Since both of the laws in question have not been consistently enforced in Texas, and because many health care providers are not in compliance, there is not data available on the effects of these laws. Instead, using previous data on how young people would react to parental notification, researchers constructed a model to estimate, for a one-year period, the effect of an anticipated decrease in services on pregnancies, births, abortions, and untreated STDs among girls under 18 using publicly funded reproductive health care services in Texas.
This model estimated that reporting and consent requirements would result in an additional 8,265 unintended pregnancies, 5,372 births, and 1,654 abortions among teens using publicly funded family planning clinics in Texas. In addition, these requirements would result in an additional 2,243 additional cases of untreated Chlamydia infection, 521 additional cases of untreated gonorrhea, and 501 additional cases of Pelvic Inflammatory Disease among teens using public funded family planning clinics in Texas.
According to the study these outcomes would cost $43.6 million per year, of which $33.7 million would come directly out of the pockets of Texans.

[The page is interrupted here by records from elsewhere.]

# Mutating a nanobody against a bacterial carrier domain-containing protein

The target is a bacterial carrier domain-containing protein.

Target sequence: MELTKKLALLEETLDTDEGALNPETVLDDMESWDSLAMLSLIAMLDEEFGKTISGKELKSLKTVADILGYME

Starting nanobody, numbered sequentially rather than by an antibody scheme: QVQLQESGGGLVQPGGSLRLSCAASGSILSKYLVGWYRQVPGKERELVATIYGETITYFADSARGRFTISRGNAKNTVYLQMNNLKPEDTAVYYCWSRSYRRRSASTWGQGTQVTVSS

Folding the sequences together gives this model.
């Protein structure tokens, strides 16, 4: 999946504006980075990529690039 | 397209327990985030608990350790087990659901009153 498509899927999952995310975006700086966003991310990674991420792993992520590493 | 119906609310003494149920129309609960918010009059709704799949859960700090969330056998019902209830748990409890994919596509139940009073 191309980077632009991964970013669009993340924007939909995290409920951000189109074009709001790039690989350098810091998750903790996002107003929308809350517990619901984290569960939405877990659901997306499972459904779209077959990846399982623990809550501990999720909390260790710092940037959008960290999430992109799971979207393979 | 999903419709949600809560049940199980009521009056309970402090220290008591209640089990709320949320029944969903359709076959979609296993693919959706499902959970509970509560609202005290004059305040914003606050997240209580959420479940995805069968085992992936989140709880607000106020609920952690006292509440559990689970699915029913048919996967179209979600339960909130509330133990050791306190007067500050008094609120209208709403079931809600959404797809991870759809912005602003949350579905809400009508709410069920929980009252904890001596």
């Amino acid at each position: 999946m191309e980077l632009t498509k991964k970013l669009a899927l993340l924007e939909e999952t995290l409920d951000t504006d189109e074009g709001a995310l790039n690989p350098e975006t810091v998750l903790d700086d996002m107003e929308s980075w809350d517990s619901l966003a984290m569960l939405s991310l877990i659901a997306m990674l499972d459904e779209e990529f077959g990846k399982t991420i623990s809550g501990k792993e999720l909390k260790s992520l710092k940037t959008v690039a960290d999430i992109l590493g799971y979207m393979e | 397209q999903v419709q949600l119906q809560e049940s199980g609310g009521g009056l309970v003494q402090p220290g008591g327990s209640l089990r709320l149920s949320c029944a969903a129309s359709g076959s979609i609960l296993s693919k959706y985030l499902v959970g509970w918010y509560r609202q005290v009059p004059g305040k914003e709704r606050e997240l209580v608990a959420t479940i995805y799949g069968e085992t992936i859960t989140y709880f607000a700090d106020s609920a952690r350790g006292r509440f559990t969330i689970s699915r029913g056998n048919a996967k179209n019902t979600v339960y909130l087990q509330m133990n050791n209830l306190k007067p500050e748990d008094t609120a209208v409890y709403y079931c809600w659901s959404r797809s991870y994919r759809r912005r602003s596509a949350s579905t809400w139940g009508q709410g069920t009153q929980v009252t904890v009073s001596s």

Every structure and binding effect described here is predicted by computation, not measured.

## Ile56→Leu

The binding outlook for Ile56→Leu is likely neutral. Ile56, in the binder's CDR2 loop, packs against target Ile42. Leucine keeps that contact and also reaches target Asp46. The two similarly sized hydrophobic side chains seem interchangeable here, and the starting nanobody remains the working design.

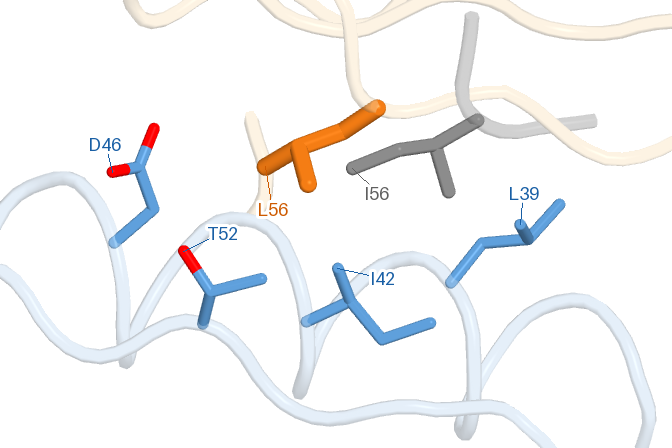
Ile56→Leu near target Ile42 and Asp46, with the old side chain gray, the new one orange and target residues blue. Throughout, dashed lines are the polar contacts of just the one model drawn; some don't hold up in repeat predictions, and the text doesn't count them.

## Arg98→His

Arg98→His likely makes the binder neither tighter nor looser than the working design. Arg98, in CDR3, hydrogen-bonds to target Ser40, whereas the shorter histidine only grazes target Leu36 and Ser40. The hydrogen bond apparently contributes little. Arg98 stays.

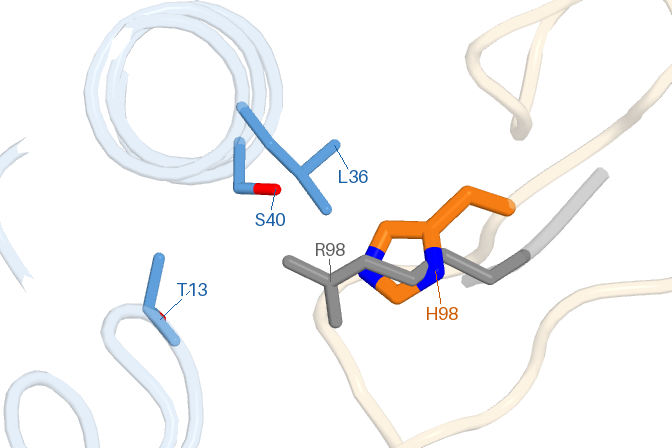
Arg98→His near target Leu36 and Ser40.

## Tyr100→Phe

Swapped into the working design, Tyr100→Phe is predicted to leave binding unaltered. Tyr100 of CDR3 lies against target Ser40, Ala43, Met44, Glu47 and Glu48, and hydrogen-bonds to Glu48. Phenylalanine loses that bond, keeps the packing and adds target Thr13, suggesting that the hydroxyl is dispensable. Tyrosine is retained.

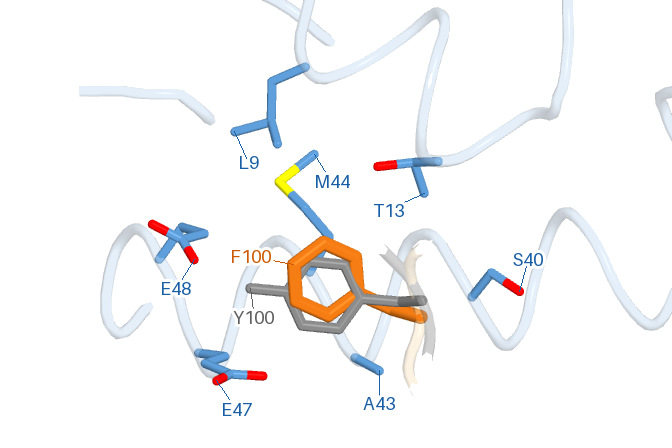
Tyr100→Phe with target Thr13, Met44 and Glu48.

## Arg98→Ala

The authors of the study caution, however, that these costs only account for the direct publicly funded medical expenditures such as STD screening and treatment, and prenatal care, delivery, and infant care for the first year. These figures therefore underestimate the cost to individuals and society because infants born to teen mothers often require other expenditures such as neonatal intensive care, hospitalization, public assistance, education, and special services.
The authors conclude that the potential economic costs and health consequences of laws limiting confidentiality in adolescent reproductive health care are substantial and that policymakers need to take these into account when considering such legislation.For more information see: Luisa Franzini, et al, "Projected Economic Costs Due to Health Consequences of Teenagers' Loss of Confidentiality in Obtaining Reproductive Health Care Services in Texas," Archives of Pediatric and Adolescent Medicine 158 (2004): 1140-1146.